#### [WHAT YOU ARE ASKED TO DO]
Among the records that follow, find the line with "Lys54→Tyr near the" and the line with "Q: Would Lys27→Leu/Tyr54→Glu". Set down those lines and all lines between them exactly, without adding anything.

(THE DATA Opens)

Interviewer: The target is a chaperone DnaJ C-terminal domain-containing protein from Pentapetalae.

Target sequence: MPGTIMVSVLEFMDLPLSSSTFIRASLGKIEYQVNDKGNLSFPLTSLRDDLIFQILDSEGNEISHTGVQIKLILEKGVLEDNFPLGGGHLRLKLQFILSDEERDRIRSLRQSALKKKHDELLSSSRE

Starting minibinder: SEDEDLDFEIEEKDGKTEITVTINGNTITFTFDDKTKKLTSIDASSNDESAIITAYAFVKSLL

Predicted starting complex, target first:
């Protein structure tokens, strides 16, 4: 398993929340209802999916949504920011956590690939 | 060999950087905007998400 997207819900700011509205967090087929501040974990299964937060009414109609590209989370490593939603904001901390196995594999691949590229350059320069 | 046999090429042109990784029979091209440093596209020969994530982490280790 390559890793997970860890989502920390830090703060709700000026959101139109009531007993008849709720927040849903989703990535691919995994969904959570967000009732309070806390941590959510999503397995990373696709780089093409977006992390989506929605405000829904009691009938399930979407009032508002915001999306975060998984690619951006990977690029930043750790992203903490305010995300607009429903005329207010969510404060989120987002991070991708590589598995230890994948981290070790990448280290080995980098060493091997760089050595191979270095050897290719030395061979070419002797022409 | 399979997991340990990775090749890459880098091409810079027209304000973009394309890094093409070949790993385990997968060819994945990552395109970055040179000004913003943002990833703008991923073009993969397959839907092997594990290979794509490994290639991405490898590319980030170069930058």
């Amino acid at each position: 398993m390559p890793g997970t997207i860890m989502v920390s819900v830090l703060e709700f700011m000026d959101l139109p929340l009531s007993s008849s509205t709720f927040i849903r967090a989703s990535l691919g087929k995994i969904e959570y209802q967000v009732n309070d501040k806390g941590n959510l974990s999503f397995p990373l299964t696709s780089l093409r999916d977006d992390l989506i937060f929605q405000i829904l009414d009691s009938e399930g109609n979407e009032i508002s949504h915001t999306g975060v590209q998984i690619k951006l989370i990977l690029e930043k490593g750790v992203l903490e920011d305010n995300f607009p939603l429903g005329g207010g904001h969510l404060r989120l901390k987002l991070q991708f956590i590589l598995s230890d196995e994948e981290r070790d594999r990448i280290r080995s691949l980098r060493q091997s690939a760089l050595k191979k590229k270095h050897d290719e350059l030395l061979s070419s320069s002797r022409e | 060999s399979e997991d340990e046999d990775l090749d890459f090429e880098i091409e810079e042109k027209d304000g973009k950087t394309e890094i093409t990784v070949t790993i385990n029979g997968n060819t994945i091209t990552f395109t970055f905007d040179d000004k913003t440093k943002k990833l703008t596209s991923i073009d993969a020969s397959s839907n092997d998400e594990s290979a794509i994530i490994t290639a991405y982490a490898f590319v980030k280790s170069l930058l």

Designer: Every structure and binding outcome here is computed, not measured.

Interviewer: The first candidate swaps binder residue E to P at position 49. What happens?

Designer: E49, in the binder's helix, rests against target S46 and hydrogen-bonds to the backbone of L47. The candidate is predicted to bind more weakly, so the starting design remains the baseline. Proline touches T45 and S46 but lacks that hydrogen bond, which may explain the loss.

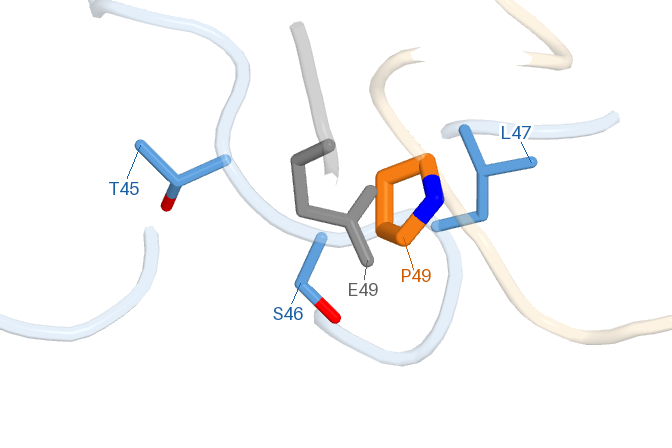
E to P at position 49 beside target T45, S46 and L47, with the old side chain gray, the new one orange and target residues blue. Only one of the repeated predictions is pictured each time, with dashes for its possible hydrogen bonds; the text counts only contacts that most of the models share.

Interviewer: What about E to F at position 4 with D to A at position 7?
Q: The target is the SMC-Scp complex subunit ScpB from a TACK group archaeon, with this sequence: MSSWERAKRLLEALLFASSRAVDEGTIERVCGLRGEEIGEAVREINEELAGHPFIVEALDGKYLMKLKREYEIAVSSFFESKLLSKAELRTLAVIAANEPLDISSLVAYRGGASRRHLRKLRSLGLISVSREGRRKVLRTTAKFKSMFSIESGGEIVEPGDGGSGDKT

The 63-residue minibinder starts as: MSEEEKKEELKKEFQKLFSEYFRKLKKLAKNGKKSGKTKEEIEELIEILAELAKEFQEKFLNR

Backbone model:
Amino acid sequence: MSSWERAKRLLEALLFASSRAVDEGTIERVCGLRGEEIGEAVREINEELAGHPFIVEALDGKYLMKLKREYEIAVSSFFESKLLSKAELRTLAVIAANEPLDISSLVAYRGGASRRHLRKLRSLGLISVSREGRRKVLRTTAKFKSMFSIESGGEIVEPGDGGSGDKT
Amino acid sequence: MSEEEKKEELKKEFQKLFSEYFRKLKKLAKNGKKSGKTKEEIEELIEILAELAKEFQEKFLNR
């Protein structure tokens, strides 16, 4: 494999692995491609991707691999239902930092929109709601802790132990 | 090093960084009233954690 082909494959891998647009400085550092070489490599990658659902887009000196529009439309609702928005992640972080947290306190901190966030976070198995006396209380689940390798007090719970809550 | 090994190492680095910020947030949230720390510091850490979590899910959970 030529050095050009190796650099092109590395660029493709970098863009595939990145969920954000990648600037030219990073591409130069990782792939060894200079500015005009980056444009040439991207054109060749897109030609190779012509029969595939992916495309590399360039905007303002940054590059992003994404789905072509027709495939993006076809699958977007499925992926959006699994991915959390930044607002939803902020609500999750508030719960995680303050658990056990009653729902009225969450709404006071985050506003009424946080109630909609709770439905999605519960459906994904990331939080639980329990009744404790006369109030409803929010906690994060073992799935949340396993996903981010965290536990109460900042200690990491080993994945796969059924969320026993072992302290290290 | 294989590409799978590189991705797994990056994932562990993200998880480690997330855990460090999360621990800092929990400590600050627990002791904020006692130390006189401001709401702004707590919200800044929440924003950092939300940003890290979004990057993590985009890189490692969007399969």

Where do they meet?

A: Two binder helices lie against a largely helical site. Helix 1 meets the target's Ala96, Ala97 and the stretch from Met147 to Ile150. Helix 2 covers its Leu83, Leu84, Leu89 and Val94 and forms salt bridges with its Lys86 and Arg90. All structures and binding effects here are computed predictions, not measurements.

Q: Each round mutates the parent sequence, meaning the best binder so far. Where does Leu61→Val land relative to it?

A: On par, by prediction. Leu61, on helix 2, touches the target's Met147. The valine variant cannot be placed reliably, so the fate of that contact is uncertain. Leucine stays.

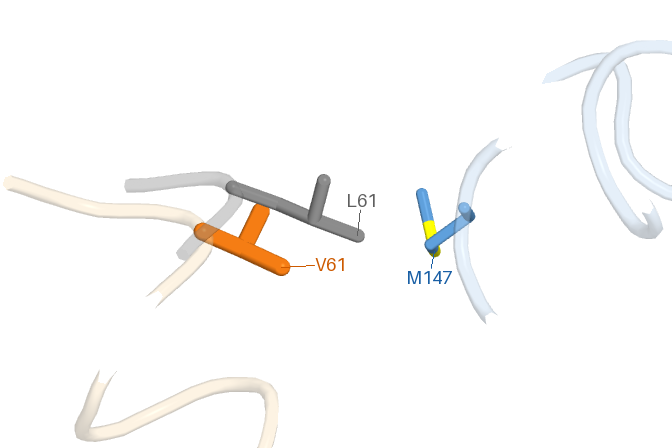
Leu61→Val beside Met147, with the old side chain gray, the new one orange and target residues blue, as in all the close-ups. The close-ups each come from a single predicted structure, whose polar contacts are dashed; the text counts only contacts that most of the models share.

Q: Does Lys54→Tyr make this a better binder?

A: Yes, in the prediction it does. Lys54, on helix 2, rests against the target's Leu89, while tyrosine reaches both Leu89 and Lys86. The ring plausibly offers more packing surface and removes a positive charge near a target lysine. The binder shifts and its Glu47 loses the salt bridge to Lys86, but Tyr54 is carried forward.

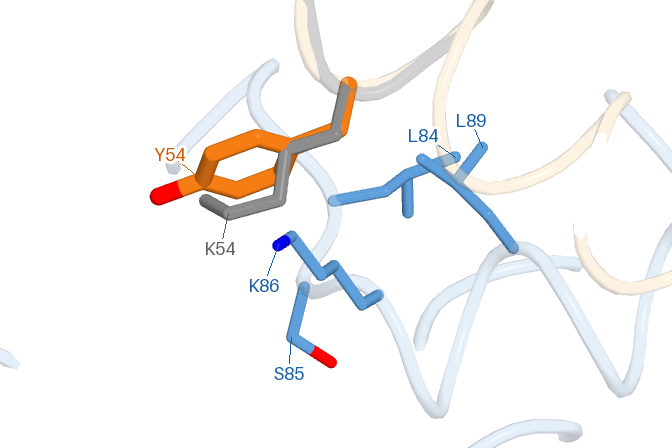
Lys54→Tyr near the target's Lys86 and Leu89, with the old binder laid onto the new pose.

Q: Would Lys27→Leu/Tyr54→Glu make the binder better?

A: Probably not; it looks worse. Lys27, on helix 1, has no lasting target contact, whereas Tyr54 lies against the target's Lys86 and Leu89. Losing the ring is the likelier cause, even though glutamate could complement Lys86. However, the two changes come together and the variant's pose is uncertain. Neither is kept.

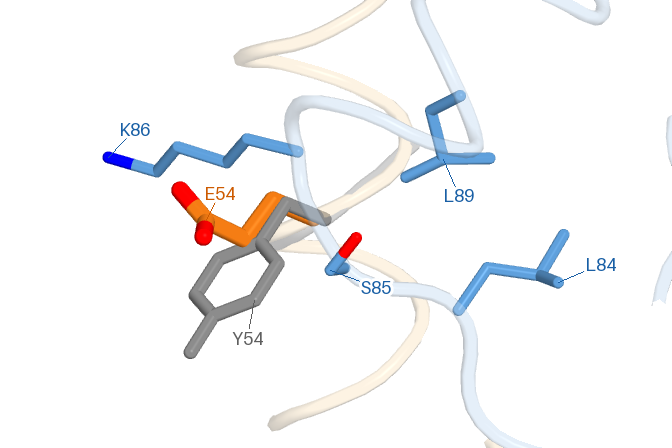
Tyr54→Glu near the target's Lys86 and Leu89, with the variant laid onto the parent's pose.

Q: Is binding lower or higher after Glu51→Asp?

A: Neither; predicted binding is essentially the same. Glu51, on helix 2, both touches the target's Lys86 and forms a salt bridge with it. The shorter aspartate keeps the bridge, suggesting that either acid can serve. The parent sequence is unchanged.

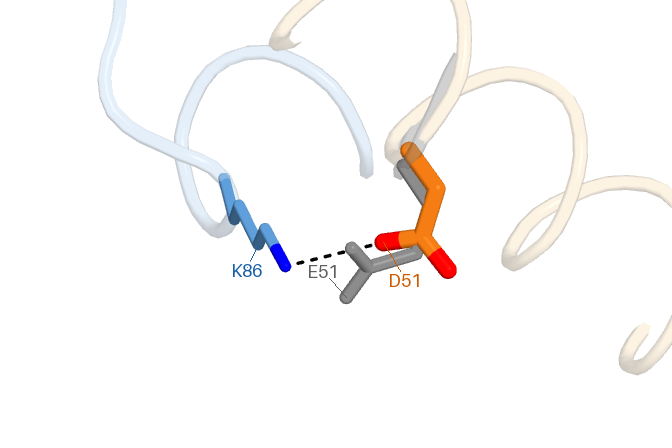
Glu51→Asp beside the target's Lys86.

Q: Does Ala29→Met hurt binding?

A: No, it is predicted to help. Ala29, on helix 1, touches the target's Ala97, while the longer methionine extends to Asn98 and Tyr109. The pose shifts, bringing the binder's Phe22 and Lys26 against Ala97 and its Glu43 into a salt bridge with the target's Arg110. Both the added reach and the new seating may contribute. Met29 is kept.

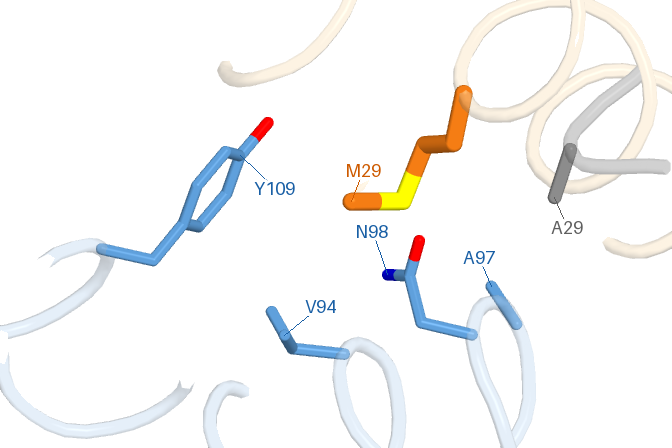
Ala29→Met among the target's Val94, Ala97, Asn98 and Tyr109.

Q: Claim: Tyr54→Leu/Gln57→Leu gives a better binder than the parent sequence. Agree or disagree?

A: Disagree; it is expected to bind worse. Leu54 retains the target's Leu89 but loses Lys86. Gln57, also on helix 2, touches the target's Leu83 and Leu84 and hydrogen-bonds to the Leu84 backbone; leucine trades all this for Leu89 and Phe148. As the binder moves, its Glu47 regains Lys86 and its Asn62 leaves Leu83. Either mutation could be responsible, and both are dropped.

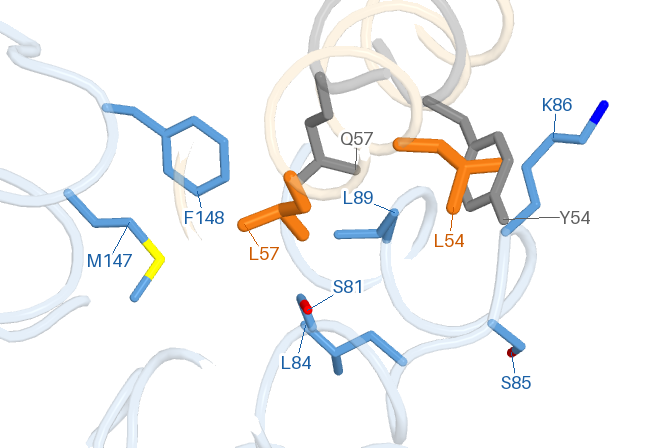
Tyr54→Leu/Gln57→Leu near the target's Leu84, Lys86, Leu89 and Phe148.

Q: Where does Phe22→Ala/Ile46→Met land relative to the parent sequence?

(THE DATA Closes)

#### [ANSWER TO THIS EXERCISE]
Lys54→Tyr near the target's Lys86 and Leu89, with the old binder laid onto the new pose.

Q: Would Lys27→Leu/Tyr54→Glu make the binder better?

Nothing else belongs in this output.